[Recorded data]
#####

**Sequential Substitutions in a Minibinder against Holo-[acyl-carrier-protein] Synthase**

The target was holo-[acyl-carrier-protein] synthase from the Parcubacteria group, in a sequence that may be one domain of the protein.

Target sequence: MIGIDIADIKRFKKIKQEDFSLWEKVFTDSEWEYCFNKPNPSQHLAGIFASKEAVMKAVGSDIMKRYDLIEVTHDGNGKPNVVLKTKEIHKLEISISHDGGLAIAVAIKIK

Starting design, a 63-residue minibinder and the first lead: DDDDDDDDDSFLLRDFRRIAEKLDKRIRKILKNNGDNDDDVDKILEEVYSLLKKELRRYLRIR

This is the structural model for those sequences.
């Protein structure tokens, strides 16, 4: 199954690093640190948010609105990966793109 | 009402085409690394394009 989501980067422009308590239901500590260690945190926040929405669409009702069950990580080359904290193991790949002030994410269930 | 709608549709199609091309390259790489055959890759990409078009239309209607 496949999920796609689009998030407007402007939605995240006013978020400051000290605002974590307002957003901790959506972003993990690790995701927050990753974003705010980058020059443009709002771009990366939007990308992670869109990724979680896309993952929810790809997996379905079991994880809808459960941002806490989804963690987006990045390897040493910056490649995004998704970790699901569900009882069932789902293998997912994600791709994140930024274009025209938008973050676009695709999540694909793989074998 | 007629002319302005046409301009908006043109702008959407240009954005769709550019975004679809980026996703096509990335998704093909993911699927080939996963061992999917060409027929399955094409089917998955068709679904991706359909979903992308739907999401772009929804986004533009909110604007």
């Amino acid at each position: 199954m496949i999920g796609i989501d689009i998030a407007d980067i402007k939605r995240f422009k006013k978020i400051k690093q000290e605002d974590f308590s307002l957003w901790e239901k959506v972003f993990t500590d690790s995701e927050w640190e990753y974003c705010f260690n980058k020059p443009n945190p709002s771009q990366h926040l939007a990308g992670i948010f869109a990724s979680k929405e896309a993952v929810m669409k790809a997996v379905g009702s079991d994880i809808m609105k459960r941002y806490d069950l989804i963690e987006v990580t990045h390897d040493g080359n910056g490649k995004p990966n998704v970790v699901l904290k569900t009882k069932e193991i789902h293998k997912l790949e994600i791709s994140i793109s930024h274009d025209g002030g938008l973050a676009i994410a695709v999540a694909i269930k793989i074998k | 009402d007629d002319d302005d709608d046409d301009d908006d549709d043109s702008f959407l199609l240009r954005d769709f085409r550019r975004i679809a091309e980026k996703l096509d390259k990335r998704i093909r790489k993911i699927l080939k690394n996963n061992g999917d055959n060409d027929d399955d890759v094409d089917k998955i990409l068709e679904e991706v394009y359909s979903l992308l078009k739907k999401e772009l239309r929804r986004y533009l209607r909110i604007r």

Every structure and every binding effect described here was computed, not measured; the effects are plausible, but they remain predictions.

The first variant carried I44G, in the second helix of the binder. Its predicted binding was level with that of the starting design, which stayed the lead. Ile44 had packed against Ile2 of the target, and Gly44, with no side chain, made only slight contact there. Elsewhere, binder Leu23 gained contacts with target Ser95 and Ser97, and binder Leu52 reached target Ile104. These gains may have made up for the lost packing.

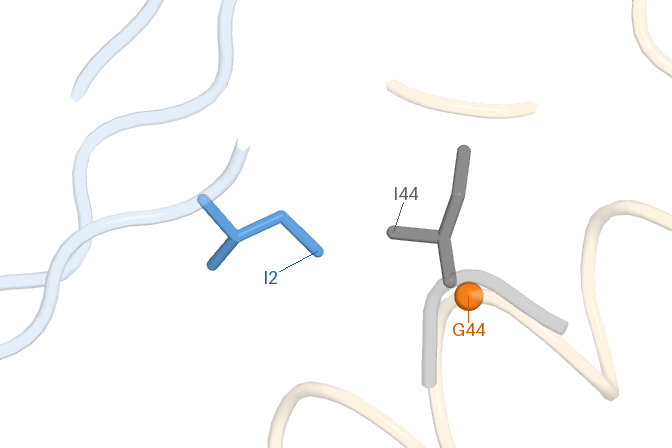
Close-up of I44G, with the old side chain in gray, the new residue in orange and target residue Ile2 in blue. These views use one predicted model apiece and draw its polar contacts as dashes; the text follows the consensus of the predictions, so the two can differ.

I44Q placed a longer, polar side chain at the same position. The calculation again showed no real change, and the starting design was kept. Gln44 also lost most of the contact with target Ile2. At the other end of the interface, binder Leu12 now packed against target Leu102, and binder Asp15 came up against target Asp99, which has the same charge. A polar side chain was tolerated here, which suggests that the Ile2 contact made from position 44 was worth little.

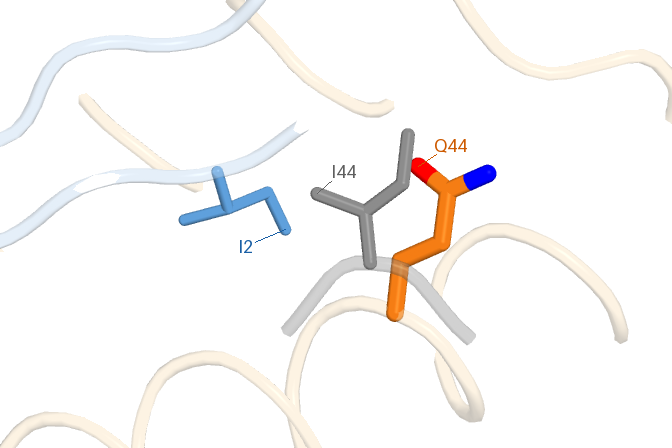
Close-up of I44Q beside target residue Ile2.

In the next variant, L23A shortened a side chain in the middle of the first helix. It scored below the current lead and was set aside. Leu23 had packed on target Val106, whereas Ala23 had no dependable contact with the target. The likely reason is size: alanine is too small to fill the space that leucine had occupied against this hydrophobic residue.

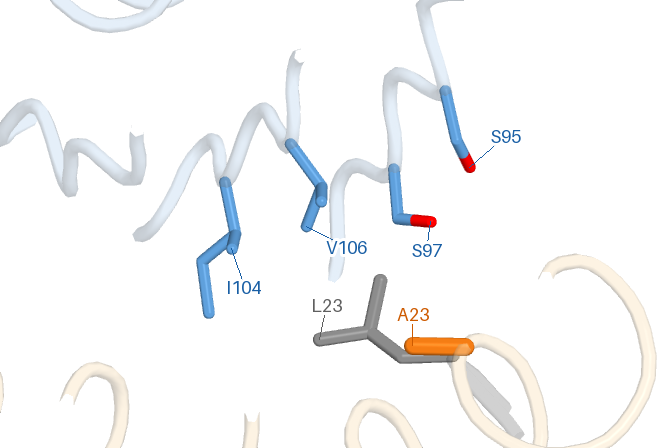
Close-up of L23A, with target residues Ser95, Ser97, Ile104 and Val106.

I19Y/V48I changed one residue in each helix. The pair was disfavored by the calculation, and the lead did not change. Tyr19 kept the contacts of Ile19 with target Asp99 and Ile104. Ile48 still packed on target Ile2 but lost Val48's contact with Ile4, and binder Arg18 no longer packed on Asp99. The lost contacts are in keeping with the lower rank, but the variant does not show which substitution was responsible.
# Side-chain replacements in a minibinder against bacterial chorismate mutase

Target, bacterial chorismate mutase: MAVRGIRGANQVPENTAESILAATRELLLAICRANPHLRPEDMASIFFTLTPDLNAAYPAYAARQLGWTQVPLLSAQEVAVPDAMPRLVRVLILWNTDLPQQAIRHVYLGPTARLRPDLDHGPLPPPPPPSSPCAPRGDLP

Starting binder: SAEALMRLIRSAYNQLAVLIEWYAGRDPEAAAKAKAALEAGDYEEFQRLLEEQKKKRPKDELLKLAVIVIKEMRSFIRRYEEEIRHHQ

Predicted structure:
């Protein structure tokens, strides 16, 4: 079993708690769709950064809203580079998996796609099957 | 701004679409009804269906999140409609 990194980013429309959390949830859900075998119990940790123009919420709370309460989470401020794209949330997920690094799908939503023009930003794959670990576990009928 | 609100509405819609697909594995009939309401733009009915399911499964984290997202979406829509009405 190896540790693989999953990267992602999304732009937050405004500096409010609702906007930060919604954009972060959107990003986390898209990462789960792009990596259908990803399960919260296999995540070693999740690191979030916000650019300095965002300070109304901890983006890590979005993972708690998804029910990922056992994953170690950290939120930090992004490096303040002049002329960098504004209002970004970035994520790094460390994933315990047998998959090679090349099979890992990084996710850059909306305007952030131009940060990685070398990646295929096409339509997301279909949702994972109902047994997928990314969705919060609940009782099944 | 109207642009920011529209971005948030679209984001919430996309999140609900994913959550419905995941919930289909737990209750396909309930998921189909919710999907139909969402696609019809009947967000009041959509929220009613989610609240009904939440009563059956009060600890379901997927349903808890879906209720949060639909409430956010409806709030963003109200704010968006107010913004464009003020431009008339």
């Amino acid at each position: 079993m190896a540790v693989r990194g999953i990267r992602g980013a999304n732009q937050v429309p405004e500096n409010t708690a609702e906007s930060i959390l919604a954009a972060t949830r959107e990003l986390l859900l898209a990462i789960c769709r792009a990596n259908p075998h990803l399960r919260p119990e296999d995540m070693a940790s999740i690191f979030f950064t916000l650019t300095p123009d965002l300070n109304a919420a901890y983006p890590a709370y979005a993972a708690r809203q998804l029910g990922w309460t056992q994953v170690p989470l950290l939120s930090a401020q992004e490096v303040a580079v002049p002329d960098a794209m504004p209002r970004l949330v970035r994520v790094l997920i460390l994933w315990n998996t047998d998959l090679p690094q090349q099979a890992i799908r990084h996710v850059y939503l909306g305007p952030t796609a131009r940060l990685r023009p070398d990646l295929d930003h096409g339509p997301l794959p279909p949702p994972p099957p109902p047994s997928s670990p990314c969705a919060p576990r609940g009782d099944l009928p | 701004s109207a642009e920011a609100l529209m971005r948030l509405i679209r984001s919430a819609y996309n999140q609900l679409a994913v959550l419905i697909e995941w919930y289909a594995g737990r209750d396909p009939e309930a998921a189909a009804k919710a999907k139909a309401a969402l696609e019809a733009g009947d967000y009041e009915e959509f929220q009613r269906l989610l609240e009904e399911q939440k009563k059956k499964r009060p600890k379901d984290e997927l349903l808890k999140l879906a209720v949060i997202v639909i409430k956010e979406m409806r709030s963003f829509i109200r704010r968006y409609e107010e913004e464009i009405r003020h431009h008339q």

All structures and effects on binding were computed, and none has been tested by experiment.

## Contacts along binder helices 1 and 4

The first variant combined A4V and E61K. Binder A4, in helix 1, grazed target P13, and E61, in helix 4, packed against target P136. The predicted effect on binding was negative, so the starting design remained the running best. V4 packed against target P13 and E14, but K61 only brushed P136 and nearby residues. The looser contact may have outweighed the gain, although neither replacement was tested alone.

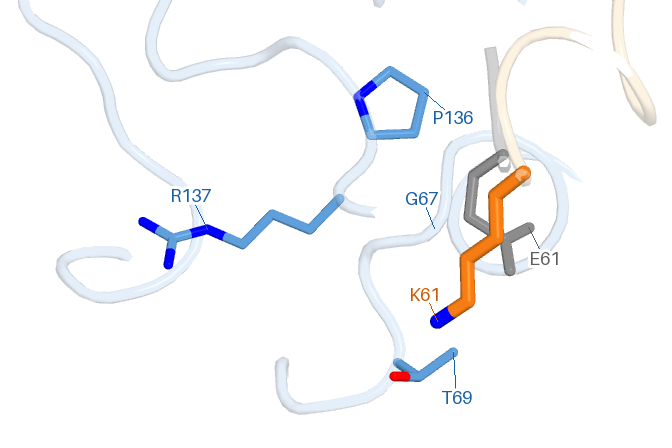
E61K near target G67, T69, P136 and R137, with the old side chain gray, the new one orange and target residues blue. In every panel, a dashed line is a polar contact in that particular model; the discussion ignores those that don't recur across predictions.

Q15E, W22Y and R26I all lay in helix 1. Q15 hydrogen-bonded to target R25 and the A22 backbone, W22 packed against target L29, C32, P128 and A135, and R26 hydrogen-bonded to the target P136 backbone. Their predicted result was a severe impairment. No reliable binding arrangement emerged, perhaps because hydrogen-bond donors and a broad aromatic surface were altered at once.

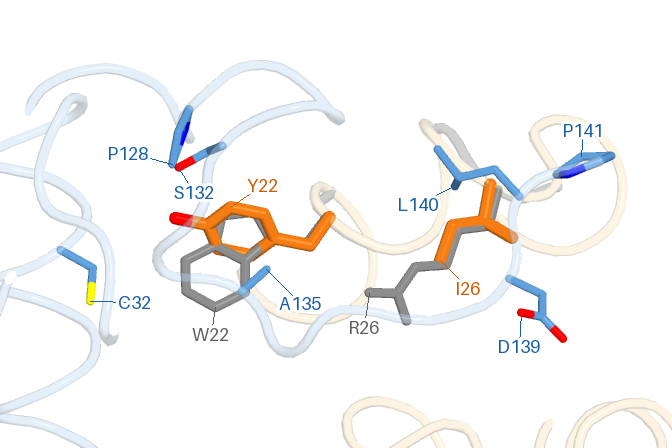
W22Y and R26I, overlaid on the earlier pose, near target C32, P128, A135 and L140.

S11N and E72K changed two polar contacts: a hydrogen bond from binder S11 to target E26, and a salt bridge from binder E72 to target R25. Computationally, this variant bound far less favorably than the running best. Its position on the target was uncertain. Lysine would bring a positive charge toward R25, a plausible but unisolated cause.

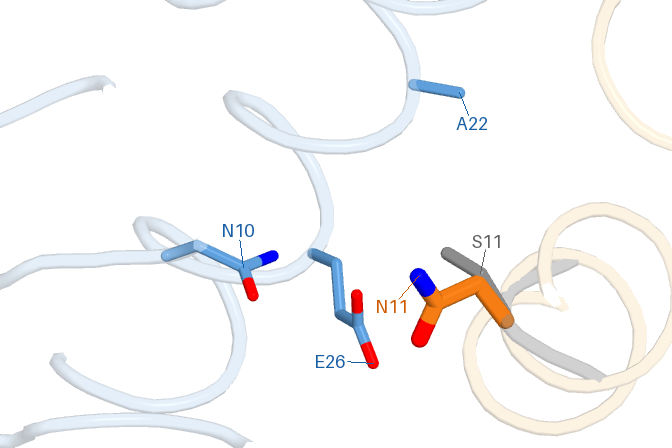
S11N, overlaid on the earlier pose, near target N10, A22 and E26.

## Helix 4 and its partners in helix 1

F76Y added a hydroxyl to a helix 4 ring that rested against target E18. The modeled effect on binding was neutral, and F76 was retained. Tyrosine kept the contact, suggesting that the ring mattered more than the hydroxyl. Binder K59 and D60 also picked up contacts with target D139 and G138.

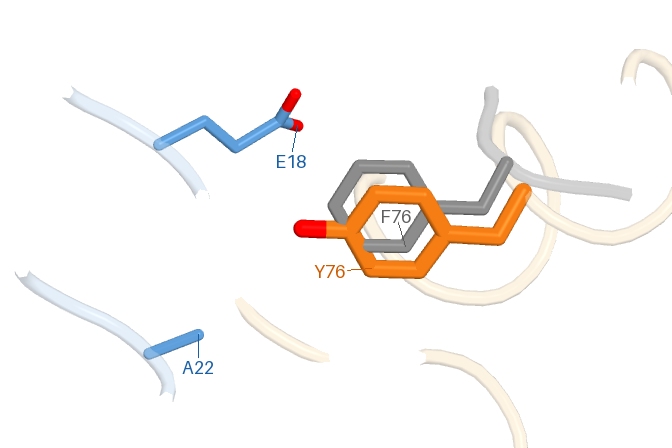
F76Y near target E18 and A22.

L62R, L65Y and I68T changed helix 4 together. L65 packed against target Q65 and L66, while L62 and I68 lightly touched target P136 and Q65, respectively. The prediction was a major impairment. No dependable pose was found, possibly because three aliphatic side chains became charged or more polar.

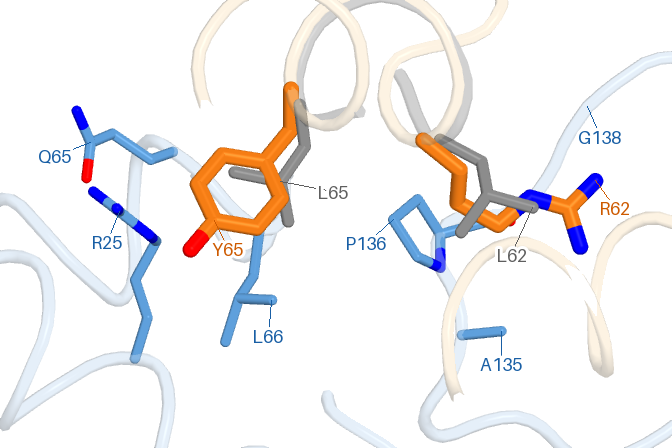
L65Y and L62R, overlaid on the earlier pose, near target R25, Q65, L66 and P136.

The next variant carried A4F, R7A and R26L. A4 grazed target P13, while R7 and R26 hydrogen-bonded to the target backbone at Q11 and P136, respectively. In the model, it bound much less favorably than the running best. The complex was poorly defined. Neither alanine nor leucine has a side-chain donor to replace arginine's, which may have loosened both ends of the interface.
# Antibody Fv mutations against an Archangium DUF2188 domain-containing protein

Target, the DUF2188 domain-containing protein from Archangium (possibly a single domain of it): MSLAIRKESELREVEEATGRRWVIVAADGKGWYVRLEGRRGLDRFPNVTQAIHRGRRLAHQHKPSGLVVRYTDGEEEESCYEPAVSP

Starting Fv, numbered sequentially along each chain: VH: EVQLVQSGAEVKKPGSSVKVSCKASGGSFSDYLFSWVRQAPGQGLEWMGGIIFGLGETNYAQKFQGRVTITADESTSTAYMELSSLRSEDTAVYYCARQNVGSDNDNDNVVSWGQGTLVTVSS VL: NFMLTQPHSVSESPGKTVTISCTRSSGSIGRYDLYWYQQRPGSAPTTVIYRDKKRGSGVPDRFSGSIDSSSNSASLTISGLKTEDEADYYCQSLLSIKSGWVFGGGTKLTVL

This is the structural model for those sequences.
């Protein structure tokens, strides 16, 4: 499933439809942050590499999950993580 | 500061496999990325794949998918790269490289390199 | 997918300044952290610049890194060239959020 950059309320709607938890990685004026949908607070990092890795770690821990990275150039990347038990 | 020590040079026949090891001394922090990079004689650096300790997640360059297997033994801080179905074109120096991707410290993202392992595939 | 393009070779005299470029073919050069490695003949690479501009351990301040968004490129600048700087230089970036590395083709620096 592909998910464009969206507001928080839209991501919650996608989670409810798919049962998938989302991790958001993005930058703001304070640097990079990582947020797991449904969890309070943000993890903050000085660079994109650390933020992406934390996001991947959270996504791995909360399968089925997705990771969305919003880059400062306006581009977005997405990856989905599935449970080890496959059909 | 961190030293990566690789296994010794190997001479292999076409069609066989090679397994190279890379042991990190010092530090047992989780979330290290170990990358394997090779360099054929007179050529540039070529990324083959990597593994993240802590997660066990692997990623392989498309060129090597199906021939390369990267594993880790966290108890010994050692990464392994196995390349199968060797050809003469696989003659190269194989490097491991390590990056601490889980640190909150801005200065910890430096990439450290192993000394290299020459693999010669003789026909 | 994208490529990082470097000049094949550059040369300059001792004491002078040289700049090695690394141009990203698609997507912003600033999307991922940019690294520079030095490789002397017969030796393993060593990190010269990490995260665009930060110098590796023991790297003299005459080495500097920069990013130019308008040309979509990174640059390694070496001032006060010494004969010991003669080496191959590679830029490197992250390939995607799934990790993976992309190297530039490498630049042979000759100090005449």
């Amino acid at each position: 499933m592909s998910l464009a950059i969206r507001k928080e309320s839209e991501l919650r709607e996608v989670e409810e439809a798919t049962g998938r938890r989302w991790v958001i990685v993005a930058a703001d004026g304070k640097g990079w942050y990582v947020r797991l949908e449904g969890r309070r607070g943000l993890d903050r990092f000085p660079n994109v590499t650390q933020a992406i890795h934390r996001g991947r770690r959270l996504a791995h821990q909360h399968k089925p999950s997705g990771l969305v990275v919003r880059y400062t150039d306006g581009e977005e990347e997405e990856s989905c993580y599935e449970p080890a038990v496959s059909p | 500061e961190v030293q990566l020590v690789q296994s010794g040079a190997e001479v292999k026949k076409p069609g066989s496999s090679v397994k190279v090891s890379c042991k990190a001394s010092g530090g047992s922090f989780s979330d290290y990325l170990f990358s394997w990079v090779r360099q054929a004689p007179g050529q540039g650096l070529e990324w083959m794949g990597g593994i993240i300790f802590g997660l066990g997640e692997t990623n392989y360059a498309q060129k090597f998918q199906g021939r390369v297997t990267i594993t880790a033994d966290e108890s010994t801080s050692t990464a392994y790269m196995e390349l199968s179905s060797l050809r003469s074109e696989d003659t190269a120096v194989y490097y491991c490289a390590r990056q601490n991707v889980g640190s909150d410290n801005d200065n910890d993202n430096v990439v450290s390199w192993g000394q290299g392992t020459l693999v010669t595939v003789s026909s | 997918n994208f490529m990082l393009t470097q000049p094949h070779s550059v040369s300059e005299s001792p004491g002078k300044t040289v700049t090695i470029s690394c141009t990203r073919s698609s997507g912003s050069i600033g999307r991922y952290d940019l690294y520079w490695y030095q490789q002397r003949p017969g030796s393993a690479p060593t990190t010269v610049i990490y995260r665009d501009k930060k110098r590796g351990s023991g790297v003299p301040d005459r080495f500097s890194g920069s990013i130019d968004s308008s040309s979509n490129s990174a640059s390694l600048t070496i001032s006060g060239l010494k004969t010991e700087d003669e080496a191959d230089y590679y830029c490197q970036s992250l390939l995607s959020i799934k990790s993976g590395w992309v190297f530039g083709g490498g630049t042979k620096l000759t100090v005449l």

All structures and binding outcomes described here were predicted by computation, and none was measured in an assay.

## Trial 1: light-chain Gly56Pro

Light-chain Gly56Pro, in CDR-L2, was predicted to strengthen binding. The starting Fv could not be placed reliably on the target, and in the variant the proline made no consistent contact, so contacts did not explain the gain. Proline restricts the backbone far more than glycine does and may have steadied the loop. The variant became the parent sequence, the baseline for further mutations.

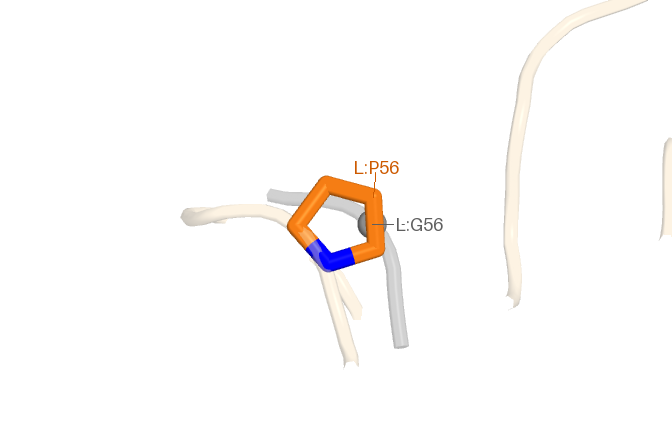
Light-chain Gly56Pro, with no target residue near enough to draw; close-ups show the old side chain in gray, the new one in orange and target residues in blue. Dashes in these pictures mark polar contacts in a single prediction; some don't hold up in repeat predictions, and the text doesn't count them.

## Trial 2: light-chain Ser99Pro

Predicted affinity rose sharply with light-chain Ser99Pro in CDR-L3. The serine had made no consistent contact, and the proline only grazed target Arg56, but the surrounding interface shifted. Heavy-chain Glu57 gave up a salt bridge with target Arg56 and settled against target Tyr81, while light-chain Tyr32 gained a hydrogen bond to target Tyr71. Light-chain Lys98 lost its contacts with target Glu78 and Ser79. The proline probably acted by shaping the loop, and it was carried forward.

#####

WORK TO COMPLETE: Print the records above verbatim from their first line to the line containing "Starting design, a", both included, and stop there.

RESPONSE FOR THIS EXERCISE:
**Sequential Substitutions in a Minibinder against Holo-[acyl-carrier-protein] Synthase**

The target was holo-[acyl-carrier-protein] synthase from the Parcubacteria group, in a sequence that may be one domain of the protein.

Target sequence: MIGIDIADIKRFKKIKQEDFSLWEKVFTDSEWEYCFNKPNPSQHLAGIFASKEAVMKAVGSDIMKRYDLIEVTHDGNGKPNVVLKTKEIHKLEISISHDGGLAIAVAIKIK

Starting design, a 63-residue minibinder and the first lead: DDDDDDDDDSFLLRDFRRIAEKLDKRIRKILKNNGDNDDDVDKILEEVYSLLKKELRRYLRIR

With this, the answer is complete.